This post is a sort of peek behind the curtain, the first of many. I'm particularly interested in your thoughts on these games-in-progress and little ideas. The things we work on, polish up and release are driven by a few different factors, and now your interest and enthusiasm is one of them. Thanks in advance. Here are three games we're playing around with:
This game is a larp about a family of cannibals that invite their next meal home for dinner. It has a humorous premise but plays out like a pretty hardcore family relationship drama - this is another game where the characters (the family; the visitors) love each other and want what's best, but probably aren't going to get along. The true fun of welcome guests is the delicious friction between complete transparency - you know damn well what is going to happen - and playing with the situation in the moment. As a guest you know you are probably going to be killed. As a family member you know that, too. As a character - well, all bets are off at this dinner party. This juxtaposition between player and character knowledge was the thing I wanted to explore as a designer, and it has been fun to watch people parse it. Welcome Guests is effectively done and has actually been played a lot. We'll definitely be releasing it to you, and I hope you'll get some people together and try it out!
A Green and Narrow Bed
This one is a small, intense game about grief, vengeance and forgiveness. It's basically a tabletop game but occupies the grey area on the edge of live action, because the system is front-loaded and in play you just do stuff. You play widows whose husbands were killed, and the entire game revolves around your character's encounter with the man who did it. It's a weirdly focused game that emerged from my interest in exploring the idea of how we structure play. Most games (mine included) default to a cinematic model of scenes, usually in sequence, that build on one another. In A Green and Narrow Bed there is basically one monumental scene for each character, and each player is going to make a single not-very-nuanced choice that is freighted with meaning. It is almost complete and I've played it a few times - I think it would benefit from some more play and critique, but the core is exactly what I want it to be. This game is so narrowly focused I don't really know what to do with it, but I think it is interesting as both a design exercise and as thematic exploration.

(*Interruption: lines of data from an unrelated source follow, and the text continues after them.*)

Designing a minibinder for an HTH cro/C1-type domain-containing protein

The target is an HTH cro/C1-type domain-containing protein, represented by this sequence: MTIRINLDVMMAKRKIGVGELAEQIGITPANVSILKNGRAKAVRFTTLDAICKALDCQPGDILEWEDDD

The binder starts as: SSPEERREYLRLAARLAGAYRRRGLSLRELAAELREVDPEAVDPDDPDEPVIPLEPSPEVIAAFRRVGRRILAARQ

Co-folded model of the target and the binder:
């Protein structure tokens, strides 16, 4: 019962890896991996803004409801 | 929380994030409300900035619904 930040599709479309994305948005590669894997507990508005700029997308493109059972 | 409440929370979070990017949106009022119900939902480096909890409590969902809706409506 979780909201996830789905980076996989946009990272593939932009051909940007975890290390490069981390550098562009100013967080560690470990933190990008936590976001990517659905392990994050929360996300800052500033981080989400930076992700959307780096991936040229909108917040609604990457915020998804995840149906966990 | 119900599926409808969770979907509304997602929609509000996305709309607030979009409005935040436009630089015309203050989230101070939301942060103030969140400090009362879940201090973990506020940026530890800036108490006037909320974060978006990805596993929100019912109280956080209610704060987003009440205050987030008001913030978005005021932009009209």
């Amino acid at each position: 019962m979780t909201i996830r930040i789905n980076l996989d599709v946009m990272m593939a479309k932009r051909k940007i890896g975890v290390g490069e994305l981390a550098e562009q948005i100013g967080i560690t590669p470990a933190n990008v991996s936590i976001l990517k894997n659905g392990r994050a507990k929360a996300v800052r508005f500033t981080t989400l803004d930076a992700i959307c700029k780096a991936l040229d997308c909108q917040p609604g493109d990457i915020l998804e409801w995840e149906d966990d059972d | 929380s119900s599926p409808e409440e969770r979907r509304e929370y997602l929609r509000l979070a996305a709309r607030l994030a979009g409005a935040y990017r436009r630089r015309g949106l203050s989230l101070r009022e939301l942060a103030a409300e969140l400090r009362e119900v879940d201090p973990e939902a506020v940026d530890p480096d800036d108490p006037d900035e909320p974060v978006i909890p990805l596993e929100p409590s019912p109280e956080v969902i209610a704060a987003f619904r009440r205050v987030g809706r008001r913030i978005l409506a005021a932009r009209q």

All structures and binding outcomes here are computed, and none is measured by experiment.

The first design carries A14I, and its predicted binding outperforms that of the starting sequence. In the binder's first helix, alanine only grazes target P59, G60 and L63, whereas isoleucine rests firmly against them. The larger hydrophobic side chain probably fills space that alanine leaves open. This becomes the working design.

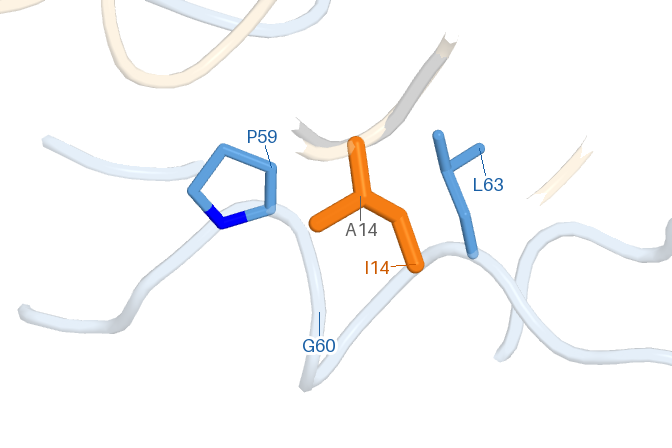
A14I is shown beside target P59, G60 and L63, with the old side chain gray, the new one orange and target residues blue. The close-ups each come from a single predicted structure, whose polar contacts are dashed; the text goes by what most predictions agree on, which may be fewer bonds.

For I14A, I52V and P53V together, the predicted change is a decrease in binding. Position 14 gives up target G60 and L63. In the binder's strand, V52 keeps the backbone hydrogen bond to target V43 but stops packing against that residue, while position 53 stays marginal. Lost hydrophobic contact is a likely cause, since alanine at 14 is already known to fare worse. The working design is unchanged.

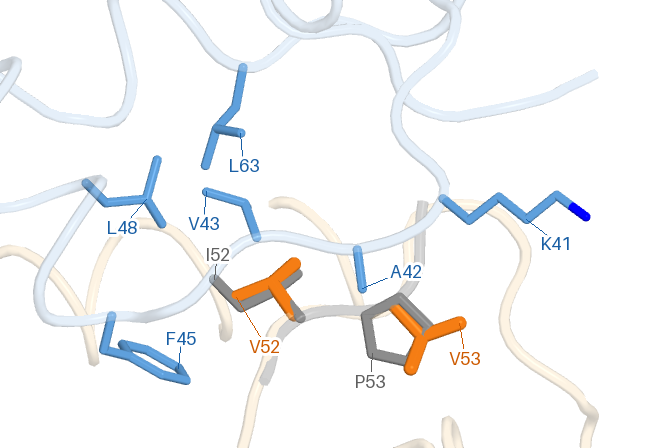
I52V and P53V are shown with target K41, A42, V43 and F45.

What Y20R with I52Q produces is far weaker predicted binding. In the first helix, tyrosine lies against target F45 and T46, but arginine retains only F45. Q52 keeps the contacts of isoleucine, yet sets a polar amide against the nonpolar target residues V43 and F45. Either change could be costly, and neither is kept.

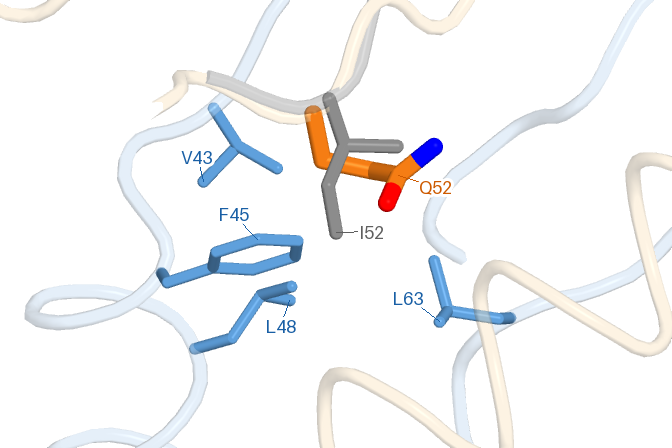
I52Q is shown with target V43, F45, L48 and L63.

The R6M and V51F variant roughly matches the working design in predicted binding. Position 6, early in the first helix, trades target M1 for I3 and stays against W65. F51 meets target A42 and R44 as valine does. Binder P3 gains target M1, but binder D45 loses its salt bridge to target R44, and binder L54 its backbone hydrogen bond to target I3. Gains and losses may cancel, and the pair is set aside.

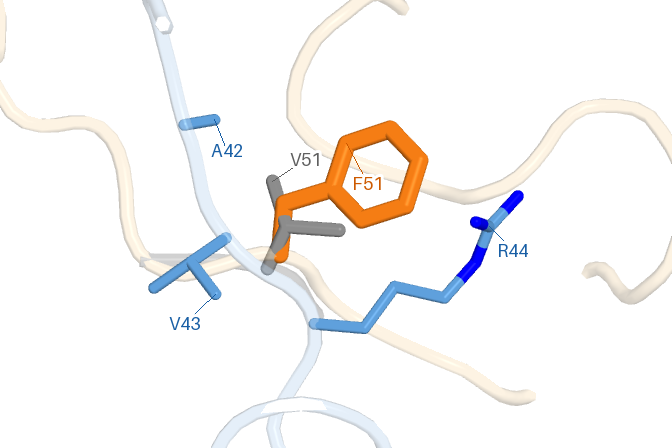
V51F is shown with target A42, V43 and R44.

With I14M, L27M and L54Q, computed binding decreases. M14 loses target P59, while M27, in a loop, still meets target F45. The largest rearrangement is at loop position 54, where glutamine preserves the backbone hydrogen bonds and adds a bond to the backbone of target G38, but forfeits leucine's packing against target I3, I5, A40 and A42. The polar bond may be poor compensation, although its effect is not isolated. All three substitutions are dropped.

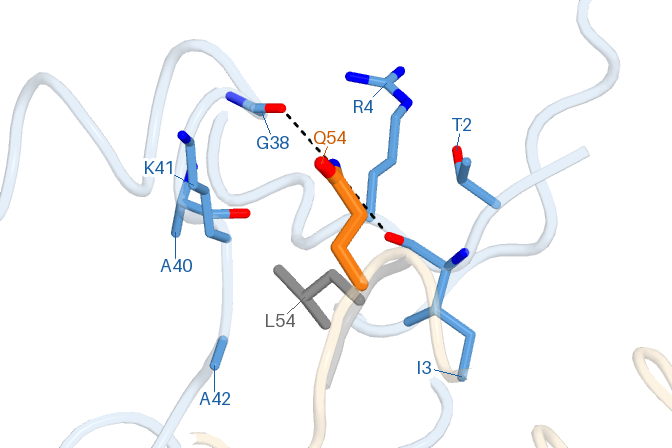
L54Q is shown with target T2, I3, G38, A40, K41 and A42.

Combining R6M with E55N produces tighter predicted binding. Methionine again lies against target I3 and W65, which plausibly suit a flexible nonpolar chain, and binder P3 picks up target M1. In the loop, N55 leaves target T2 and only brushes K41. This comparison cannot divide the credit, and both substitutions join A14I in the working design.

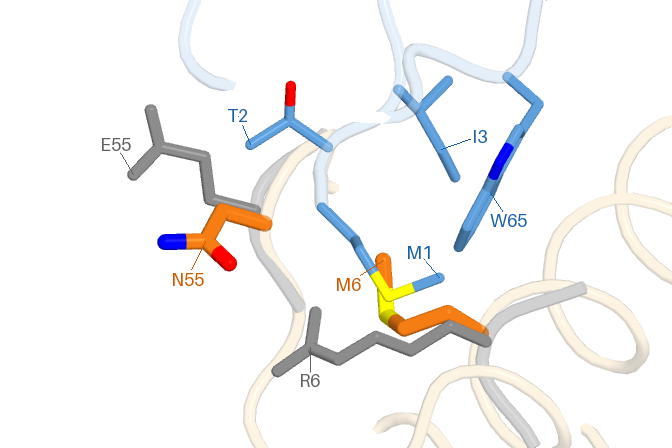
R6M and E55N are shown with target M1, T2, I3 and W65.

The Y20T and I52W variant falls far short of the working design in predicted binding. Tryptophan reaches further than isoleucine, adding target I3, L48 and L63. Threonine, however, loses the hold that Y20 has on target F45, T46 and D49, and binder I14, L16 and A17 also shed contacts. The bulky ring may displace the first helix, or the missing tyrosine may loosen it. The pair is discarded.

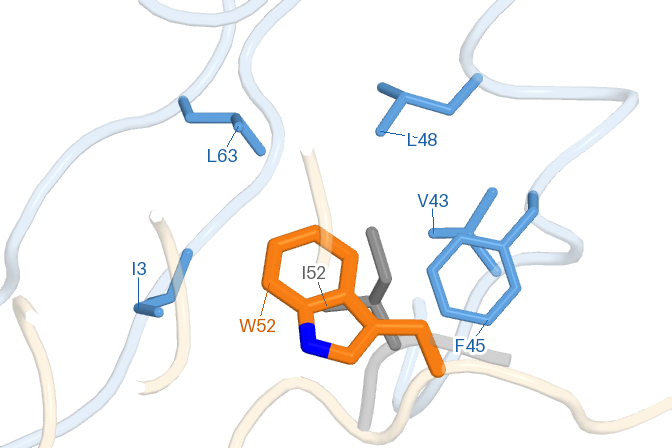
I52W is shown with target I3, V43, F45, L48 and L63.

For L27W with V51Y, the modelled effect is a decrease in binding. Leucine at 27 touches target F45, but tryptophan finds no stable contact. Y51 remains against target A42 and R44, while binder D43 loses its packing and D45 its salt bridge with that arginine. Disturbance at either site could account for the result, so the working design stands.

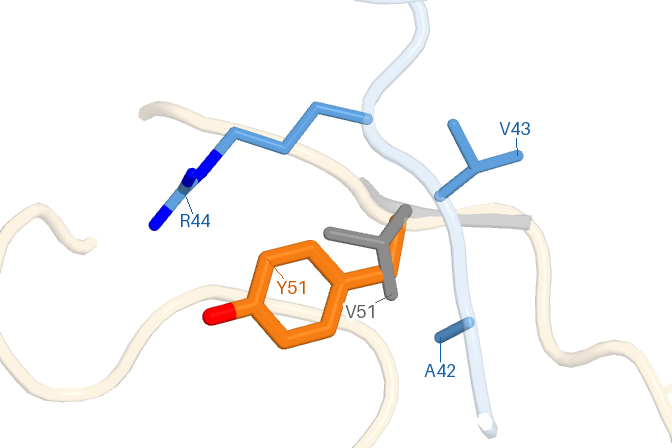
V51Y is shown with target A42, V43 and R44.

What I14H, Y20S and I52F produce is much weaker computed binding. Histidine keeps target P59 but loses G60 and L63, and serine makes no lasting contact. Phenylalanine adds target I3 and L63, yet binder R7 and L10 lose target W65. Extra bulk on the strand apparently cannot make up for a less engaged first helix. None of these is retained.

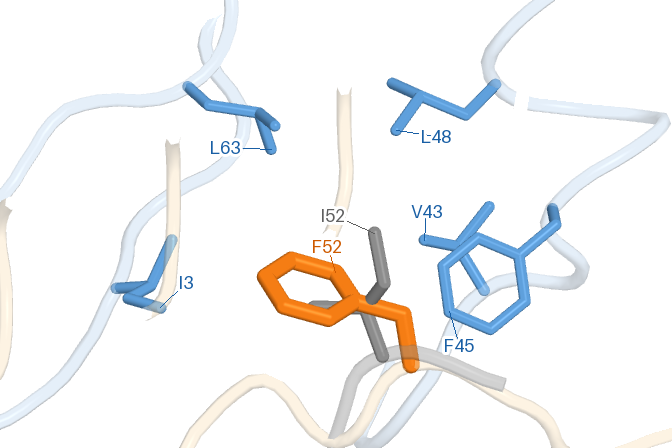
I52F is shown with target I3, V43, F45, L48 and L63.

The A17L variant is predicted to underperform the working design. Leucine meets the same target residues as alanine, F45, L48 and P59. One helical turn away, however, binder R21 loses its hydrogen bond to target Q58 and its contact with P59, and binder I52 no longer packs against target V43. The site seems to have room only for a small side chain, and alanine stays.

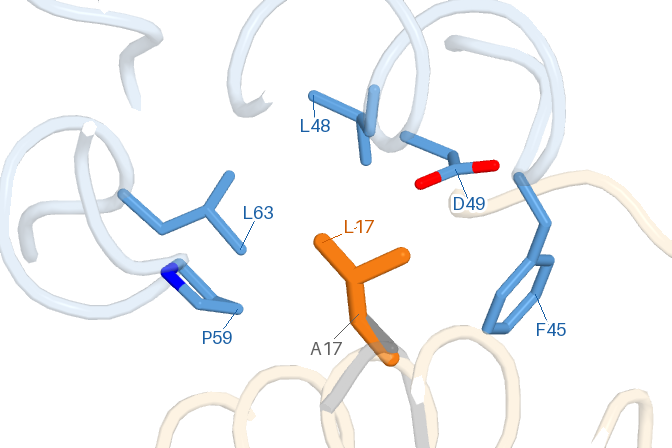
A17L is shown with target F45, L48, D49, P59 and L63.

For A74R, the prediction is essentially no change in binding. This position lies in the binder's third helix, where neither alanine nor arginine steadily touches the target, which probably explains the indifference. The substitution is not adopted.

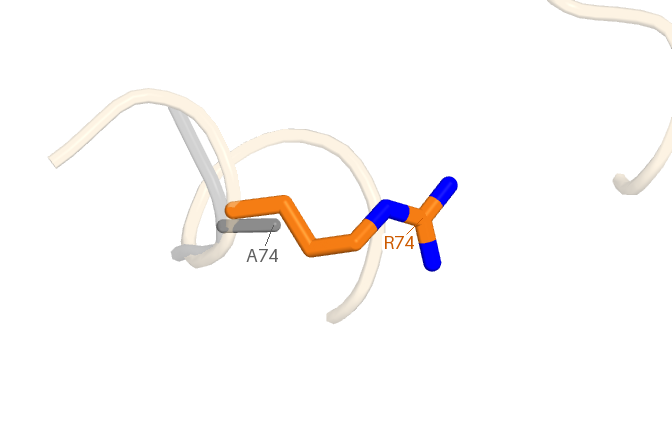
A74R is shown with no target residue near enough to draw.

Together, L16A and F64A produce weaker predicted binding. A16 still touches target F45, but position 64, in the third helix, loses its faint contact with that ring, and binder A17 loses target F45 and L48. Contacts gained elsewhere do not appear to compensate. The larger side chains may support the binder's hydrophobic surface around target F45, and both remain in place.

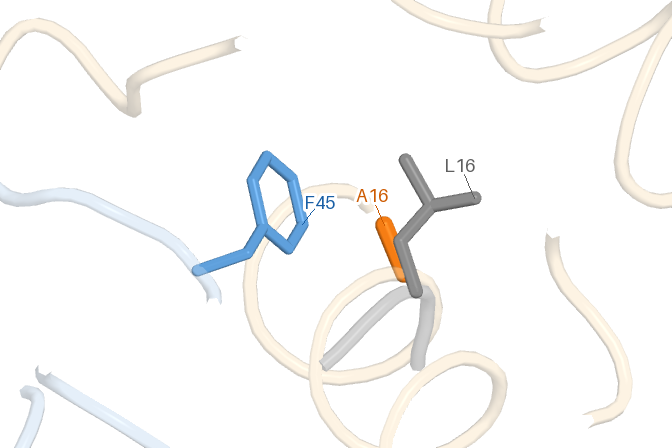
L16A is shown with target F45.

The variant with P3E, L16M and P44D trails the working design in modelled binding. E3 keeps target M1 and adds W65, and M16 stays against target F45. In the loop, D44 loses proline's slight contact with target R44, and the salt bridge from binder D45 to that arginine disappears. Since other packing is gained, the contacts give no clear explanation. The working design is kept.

This is another live action game for four players based on William Beebe's groundbreaking bathysphere dives off Bermuda in the 1930s. I'd known about Beebe for a long time, but he swam back into my awareness when I was reading about oceanic cryptids - on his deep dives he described a few animals that have never been seen again, and that he probably made up. That alone fired my imagination, but reading up I learned that his Nonesuch Island expeditions were also romantic and sexual adventures between Beebe, his wife, his assistant, and the guy who built the bathysphere. Everybody was more or less cool with whatever and they had a sort of polyamorous fling each summer. It's a nice story, and also a little melancholy, and delicious fodder for a feel-good larp. It's structured so that two people are in the bathysphere and two are on the surface at any given time, so you get to have these heart to heart conversations in dyads, interrupted by scientific work and arts and crafts (you get to draw the wonderful, bizarre benthic creatures you observe). I like this game because it brings intense relationship drama among friends - nobody wants to hurt anybody, but nobody is going to get exactly what they want either. Deep Love needs a little tweaking but has been well playtested and is a fun game, if you are into its premise.